И еще. «18 июня 1904 года. Воскресенье. Бьют нас японцы, ненавидят нас все народы, Господь Бог, по-видимому, гнев Свой изливает на нас. Да и как иначе? За что бы нас любить и жаловать? Дворянство наше веками развращалось крепостным правом и сделалось развратным до мозга костей. Простой народ веками угнетался тем же крепостным состоянием и сделался невежествен и груб до последней степени; на всех степенях служения — поголовное самое бессовестное казнокрадство везде, где только можно украсть. Верхний класс — коллекция обезьян — подражателей и обожателей то Франции, то Англии, то Германии; духовенство, гнетомое бедностью, еле содержит катехизис — до развития ли ему христианских идеалов и освещения ими себя и других?.. И при всем том мы — самого высокого мнения о себе: мы только истинные христиане, у нас только настоящее просвещение, а там — мрак и гнилость; а сильны мы так, что шапками всех забросаем… Нет, недаром нынешние бедствия обрушиваются на Россию, — сама она привлекла их на себя. Только сотвори, Господи Боже, чтобы это было наказующим жезлом Любви Твоей! Не дай, Господи, вконец расстроиться моему бедному Отечеству! Пощади и сохрани его!»

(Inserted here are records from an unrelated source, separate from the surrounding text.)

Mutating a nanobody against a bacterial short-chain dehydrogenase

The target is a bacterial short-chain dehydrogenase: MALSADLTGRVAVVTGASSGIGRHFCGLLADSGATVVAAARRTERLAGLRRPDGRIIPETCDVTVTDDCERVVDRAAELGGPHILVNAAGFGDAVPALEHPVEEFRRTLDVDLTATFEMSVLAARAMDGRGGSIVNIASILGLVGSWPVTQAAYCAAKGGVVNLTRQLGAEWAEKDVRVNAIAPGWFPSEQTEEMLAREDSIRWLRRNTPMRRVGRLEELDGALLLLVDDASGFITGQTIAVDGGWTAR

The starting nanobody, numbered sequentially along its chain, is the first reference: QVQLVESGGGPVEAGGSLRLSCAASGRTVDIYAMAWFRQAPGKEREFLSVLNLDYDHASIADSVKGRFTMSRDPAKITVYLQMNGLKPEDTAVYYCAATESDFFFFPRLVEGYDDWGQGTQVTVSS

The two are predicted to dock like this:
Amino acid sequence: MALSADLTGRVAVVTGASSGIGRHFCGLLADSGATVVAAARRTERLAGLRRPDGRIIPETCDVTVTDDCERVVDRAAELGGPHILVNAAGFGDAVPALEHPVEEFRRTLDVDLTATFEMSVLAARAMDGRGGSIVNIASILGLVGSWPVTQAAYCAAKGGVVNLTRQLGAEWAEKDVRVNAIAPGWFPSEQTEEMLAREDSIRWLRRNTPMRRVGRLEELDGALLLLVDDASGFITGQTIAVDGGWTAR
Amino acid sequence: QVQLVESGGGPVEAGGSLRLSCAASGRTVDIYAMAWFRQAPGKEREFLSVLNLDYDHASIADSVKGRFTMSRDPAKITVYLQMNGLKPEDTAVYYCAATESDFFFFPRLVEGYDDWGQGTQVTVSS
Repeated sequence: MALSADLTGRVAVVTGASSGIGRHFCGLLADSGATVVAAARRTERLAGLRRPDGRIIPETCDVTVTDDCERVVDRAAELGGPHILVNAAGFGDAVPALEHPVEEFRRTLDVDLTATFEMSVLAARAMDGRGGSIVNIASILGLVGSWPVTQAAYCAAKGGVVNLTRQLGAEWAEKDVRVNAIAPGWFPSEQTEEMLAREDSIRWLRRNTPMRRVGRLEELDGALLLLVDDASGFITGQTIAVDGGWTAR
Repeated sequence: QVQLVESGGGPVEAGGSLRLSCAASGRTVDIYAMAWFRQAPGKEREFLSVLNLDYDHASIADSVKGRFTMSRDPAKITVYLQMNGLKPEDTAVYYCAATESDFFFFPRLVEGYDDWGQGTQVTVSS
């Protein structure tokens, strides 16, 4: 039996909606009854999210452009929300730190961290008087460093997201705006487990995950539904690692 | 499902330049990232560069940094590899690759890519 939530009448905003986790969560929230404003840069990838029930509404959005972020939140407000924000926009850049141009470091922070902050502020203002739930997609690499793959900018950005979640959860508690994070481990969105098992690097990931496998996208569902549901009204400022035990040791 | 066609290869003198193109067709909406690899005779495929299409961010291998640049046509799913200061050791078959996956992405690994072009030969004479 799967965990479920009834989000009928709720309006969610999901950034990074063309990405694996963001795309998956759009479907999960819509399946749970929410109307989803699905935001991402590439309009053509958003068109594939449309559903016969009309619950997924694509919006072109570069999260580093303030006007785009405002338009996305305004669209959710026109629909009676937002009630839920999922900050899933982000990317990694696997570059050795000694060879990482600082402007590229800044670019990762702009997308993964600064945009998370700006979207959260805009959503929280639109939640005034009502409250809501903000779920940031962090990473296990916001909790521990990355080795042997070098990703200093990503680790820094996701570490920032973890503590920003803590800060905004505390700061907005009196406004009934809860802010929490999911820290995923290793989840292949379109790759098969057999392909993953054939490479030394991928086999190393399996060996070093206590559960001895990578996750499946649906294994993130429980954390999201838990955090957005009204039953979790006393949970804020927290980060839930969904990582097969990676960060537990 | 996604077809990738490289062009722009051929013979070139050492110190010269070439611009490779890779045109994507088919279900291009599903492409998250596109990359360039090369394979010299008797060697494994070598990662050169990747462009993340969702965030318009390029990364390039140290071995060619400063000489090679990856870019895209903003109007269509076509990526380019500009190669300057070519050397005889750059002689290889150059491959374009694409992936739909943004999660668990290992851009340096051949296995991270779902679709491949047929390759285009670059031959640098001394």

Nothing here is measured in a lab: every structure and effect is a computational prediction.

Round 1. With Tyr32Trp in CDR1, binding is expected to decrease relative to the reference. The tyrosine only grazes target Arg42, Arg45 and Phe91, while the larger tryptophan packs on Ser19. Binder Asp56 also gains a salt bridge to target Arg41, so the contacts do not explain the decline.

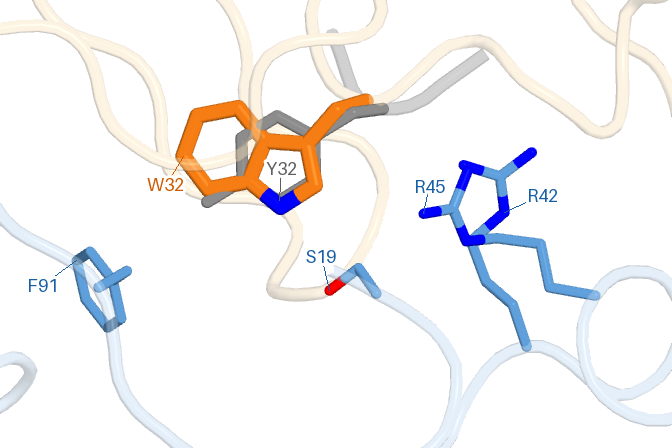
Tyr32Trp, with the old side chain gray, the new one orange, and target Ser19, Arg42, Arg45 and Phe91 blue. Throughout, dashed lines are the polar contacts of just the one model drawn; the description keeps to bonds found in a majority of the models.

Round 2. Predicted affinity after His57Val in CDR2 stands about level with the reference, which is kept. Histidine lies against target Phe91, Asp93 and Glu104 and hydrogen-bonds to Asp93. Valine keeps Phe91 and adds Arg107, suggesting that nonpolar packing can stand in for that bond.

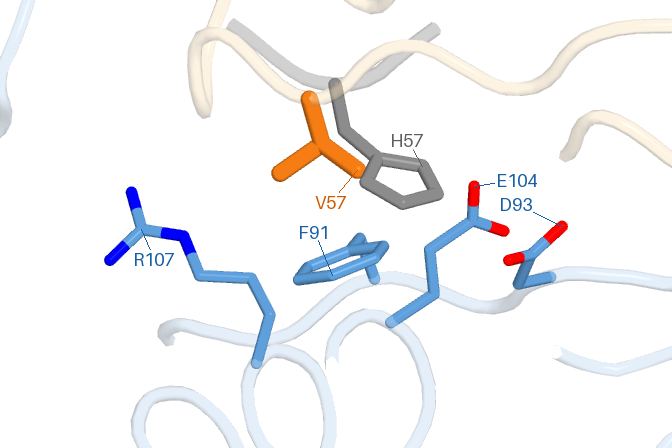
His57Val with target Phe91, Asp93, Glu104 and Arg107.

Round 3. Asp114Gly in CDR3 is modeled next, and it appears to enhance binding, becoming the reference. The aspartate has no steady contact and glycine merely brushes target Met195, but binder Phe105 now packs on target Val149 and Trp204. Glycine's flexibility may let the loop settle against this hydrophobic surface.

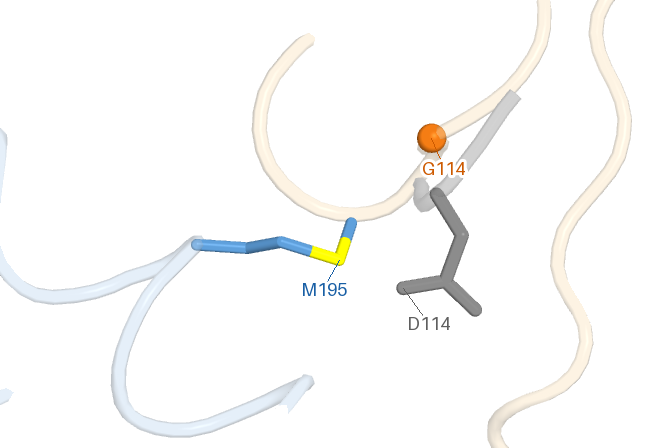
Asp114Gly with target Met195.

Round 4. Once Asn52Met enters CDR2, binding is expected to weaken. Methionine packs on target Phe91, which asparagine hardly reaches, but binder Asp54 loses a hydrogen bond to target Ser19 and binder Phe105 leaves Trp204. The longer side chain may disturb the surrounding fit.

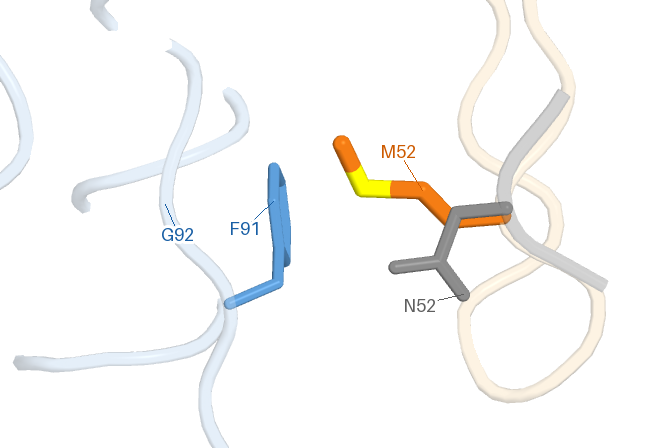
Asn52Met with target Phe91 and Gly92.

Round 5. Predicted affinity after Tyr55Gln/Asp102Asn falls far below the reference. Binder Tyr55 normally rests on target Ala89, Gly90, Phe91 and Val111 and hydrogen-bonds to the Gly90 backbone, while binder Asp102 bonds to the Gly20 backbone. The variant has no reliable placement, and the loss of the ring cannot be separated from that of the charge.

«Пощади и сохрани…» — повторяет про себя отец Кирилл.

Надо бы издать эти дневники. Но где взять средства? После смены власти в России вспоможение оттуда прекратилось, сама японская Церковь пока слаба. Русских в Японии сейчас много больше, но все это выплеснутые из России беженцы и полубеженцы, у самих дела расстроены. Надежды на них мало; ходят по городу как тени, жаркие ивы плещут над ними, пылят мимо рикши.

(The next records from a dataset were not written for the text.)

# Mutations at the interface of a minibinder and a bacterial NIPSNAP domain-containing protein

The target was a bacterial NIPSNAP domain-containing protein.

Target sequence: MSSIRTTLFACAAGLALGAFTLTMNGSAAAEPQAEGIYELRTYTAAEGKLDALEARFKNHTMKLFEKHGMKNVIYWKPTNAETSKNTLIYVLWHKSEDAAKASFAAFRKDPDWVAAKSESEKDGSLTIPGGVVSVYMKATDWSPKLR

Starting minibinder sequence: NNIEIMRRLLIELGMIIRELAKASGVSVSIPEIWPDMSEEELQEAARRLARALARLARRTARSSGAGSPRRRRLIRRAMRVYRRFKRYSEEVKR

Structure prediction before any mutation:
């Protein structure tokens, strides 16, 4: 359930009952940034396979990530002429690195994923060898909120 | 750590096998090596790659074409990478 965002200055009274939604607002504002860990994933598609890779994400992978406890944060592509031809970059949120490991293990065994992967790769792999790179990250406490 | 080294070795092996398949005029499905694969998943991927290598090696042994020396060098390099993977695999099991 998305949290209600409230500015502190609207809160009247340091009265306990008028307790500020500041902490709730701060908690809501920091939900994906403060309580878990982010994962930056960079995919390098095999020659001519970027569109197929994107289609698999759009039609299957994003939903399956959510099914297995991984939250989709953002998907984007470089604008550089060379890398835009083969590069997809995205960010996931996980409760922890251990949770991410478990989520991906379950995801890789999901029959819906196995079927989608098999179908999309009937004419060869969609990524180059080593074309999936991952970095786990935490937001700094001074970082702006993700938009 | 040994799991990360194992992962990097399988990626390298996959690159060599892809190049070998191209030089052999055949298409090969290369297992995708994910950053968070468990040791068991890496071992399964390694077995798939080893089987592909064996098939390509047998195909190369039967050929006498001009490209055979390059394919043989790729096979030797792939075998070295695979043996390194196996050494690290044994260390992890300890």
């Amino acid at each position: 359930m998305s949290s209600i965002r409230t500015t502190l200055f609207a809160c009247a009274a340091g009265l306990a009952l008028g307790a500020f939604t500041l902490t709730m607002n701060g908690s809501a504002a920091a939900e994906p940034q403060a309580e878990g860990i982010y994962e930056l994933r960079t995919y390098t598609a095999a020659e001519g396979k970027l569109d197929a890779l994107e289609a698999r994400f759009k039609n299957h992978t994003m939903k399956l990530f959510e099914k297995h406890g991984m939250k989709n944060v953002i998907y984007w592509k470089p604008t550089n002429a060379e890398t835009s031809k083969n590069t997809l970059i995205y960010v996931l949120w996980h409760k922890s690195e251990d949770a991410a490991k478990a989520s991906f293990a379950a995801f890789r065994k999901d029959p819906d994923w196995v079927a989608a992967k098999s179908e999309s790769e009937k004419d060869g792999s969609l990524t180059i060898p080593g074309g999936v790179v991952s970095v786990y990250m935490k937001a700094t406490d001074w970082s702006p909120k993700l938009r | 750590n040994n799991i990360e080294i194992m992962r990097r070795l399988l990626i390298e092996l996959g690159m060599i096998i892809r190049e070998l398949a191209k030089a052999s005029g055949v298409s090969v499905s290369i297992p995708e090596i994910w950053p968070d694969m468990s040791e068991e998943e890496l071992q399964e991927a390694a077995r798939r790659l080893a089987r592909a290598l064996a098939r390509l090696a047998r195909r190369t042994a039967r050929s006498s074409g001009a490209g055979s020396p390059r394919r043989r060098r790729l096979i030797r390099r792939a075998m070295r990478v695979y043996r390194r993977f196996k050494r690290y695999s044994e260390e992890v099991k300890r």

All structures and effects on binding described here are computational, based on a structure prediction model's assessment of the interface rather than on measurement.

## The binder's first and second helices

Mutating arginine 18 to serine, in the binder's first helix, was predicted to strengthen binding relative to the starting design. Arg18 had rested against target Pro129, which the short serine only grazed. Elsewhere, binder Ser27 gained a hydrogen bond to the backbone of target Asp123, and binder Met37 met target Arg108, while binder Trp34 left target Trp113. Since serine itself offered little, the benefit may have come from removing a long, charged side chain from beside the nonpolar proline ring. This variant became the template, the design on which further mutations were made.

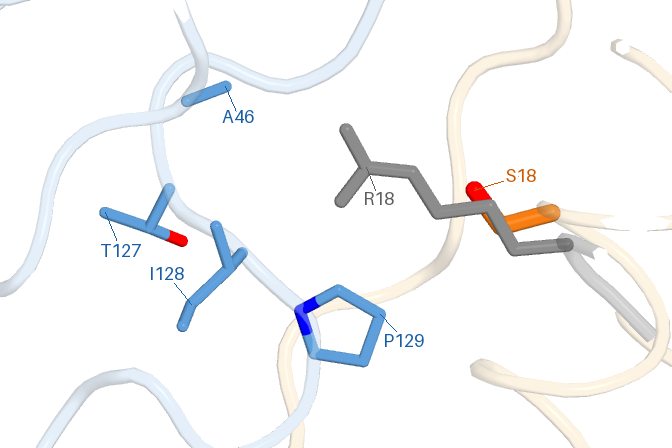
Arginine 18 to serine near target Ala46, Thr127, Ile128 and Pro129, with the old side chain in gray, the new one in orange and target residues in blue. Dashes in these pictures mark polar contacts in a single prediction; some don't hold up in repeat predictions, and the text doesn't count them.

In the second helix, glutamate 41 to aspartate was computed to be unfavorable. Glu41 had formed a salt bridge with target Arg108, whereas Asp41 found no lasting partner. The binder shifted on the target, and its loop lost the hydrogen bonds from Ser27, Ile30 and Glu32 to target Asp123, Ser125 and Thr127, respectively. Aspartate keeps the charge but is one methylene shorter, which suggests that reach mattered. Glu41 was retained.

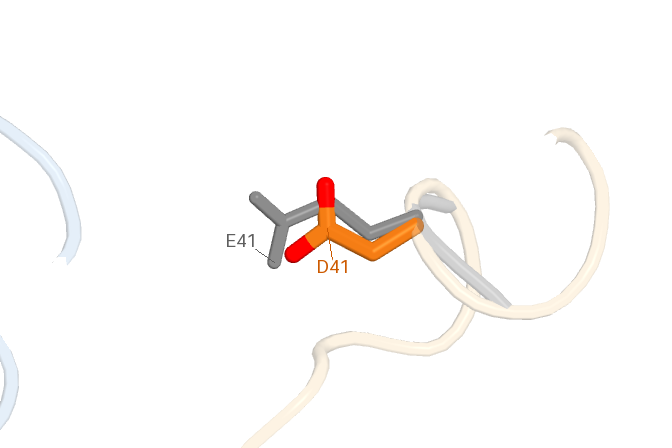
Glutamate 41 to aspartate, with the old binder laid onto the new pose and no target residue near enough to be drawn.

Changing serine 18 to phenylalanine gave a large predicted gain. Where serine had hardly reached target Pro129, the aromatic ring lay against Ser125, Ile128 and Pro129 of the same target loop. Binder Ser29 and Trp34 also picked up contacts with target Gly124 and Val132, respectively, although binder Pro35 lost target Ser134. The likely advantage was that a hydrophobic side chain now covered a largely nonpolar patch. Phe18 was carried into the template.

Вернулся в Токио Такеда. Все такой же молчаливый и непроницаемый. Что-то за годы службы в России в нем перевернулось. Привез икону святого Николая; говорит, из горящей церкви спас. Сразу вышел в отставку; причина — «век вывихнул суставы»; уважительная причина. Попросил отца Кирилла рассказать о православии, постоял дважды на службе, присматриваясь. После службы задержался. «А это что за святой?.. Вот как… А это?» Отец Кирилл рассказывал, пахло воском и зеленью — после Троицы. На следующий день Такеда выразил желание креститься.

Смуглые, костистые плечи Такеды, его напряженная шея, его породистая голова погружаются в воду. Качнулись черные пряди и тут же облепили вынырнувший лоб. Струи текут по лицу и грохочут по воде. Такеда церемонными движениями вытирает лицо, шею, плечи.